Berkshire Hathaway has largely exited its shareholding in 55 year old, $482 billion company Walmart. Why?
In 2012 Walmart’s CEO Mike Duke said that his biggest regret at the company (Walmart CEO from 2009 until 2013) was not moving more quickly into ecommerce.
“I wish we had moved faster. We’ve proven ourselves to be successful in many areas, and I simply wonder why we didn’t move more quickly. This is especially true for e-commerce,” Duke said at the time. “Right now we’re making tremendous progress, and the business is moving, but we should have moved faster to expand this area.”

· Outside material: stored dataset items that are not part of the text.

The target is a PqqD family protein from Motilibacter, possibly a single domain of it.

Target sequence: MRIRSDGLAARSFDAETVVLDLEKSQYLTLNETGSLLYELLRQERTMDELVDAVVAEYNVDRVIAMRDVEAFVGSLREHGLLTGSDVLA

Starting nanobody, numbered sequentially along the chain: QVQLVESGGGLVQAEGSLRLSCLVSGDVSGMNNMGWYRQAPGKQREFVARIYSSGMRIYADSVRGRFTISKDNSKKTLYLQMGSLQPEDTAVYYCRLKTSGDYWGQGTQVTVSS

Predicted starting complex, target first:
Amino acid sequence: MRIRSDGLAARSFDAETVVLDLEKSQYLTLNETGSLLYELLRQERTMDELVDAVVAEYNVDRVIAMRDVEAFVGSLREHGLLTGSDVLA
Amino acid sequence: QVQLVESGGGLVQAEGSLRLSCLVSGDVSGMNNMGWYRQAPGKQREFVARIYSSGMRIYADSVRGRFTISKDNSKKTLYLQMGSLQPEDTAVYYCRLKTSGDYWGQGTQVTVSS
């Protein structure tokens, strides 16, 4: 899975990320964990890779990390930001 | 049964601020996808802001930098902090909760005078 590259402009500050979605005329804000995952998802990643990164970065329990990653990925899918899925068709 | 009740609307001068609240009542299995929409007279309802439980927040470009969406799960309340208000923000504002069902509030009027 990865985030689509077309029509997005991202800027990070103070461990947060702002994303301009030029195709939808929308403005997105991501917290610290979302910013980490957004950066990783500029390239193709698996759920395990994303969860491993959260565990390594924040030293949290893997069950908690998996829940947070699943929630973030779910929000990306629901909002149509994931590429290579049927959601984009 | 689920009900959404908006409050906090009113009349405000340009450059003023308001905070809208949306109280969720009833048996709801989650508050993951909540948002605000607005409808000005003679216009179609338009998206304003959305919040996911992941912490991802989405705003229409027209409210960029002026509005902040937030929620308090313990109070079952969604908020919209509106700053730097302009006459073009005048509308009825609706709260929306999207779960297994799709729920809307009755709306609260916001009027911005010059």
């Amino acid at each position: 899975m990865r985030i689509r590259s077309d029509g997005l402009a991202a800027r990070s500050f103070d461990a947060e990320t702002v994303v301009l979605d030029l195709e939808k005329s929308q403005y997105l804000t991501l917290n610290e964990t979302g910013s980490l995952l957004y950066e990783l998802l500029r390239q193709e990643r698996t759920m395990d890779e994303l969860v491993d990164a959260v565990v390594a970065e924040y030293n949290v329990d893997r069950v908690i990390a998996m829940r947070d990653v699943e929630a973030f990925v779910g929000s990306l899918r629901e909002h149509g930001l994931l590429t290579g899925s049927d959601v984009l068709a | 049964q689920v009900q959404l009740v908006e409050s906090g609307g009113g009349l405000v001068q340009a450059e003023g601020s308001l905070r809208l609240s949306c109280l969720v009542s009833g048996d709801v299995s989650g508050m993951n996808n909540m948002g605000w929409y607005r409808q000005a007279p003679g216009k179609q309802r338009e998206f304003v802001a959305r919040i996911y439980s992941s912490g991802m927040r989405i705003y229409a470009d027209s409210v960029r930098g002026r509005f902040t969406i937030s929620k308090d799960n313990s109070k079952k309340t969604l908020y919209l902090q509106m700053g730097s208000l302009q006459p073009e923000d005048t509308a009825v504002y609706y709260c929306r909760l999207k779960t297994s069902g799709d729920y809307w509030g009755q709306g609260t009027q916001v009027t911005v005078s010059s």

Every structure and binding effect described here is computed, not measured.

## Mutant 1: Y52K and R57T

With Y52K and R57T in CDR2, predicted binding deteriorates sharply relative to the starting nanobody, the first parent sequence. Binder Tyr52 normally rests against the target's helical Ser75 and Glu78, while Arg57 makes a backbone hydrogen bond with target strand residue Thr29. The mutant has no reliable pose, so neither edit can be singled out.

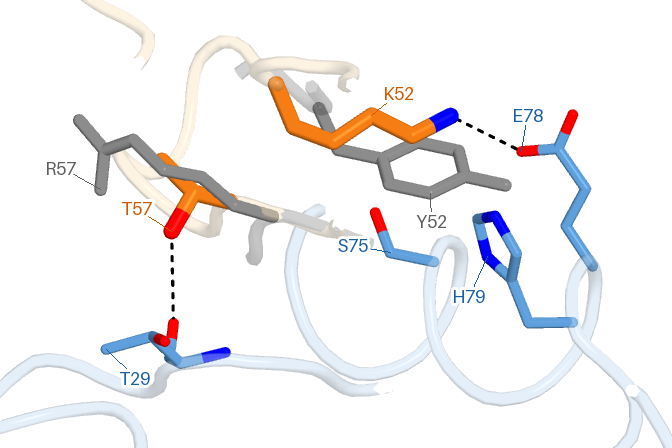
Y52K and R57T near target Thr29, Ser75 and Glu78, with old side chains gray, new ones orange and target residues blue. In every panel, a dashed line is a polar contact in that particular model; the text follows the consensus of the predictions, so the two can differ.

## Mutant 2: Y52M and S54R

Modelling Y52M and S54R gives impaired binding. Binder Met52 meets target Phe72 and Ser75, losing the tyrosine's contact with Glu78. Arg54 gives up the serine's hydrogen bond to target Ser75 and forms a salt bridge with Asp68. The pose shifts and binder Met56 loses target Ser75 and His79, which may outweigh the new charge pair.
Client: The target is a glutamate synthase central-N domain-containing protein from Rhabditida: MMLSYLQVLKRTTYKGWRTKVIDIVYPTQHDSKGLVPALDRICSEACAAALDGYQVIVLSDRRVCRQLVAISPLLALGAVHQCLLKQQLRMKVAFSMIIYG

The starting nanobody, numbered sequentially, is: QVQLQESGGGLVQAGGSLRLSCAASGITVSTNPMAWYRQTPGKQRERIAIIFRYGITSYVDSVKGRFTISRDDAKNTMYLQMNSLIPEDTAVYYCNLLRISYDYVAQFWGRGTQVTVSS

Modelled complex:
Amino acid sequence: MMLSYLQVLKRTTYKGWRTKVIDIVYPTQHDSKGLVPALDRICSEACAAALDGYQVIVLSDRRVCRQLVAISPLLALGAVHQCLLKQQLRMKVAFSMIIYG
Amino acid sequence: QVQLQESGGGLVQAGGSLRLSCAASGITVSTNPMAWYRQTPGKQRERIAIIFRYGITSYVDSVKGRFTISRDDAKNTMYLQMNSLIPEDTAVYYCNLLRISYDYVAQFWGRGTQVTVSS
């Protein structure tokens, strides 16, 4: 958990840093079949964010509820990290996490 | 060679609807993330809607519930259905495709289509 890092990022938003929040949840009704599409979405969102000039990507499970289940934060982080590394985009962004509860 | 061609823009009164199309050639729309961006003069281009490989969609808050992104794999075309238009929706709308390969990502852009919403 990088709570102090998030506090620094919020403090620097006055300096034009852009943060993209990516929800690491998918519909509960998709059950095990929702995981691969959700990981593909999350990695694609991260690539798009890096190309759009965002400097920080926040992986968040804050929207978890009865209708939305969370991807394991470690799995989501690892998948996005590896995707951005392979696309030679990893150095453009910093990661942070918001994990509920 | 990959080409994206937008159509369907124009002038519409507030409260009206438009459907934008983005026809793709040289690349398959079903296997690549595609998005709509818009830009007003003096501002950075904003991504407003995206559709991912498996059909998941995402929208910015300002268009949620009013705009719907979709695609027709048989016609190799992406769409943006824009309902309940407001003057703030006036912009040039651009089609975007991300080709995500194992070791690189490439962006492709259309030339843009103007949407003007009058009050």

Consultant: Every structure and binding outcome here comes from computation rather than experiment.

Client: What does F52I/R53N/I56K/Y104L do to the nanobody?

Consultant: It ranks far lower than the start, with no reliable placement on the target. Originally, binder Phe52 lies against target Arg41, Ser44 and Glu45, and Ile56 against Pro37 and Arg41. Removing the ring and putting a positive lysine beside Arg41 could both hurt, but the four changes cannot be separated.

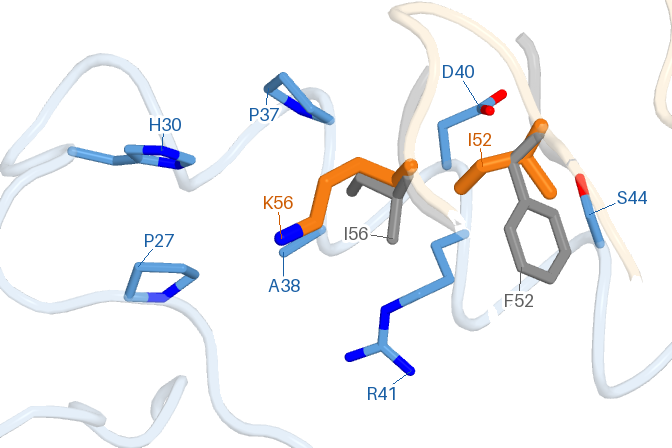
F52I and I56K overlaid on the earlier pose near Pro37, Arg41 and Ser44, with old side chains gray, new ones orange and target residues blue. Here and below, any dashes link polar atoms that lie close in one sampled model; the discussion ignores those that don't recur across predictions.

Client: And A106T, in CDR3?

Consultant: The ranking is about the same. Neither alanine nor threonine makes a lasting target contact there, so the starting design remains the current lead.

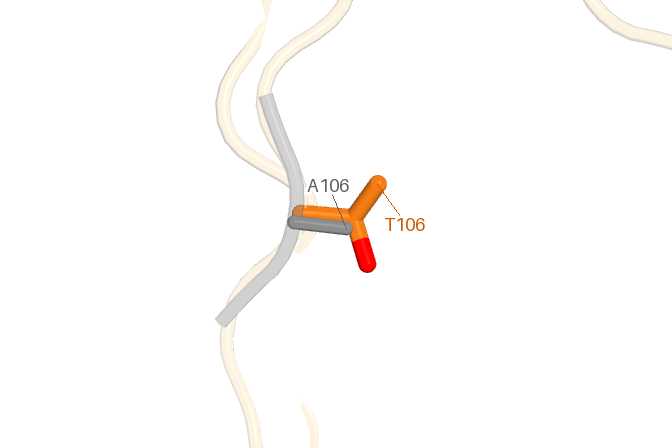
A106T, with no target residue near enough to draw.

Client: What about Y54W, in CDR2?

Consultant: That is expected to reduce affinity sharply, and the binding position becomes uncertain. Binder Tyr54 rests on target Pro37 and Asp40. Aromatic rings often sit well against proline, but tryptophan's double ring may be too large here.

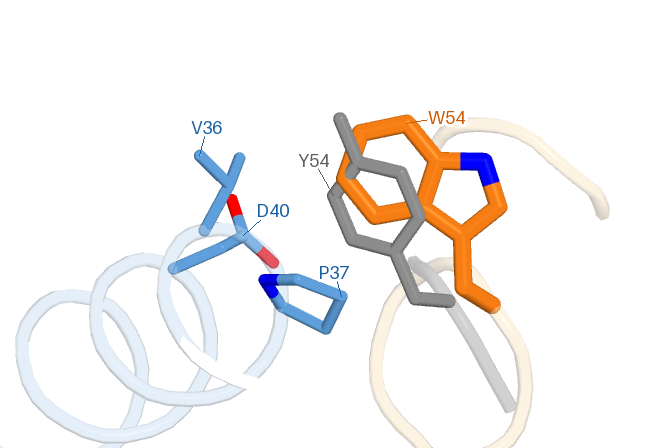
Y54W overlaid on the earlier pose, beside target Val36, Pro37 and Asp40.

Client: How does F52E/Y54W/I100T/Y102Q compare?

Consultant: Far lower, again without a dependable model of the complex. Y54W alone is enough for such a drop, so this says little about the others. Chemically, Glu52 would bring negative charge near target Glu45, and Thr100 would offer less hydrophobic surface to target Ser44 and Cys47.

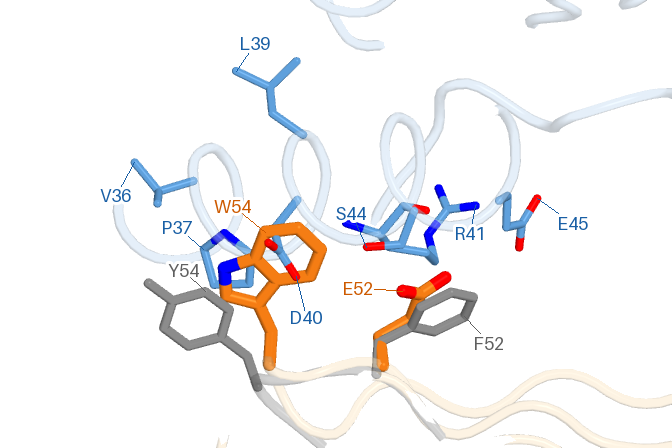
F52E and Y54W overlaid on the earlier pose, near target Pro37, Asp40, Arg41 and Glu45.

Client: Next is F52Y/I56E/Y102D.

The consequence of the delay has impacted Walmart’s ability to compete with Amazon. The numbers underline the cost of Walmart’s late arrival to ecommerce. In 2015 Walmart’s online sales were $13.7 billion while Amazon achieved $107 billion. Walmart is a huge retailer with sales at $482 billion, more than four times the size of Amazon but size is no longer a sufficient guarantor of success in the face of digital disruption.
Since Berkshire Hathaway invested in Walmart in 2005 the Amazon share price has grown more that 2000%. In the meantime Walmart has lagged the performance of the S&P 500. The market is clearly indicating concerns about the prospects of ‘traditional’ retailers in competing with Amazon and other disrupters.
This week Berkshire Hathaway sold $900 million worth of shares, a position it started building in 2005. At the Berkshire Hathaway annual meeting in 2016 Warren Buffet referred to Amazon as “a big, big force and it has already disrupted plenty of people and it will disrupt more,” He went on to say that many companies “have not figured the way to either participate in it, or to counter it.”
90% of Irish businesses are already experiencing or are about to experience disruption. Every business needs to find its own path in how it will “participate in it or counter it”. Above all, business leaders need to put plans in place and act decisively to take on the digital challenge. “I wish we had moved faster” doesn’t have to be the epitaph of once great companies.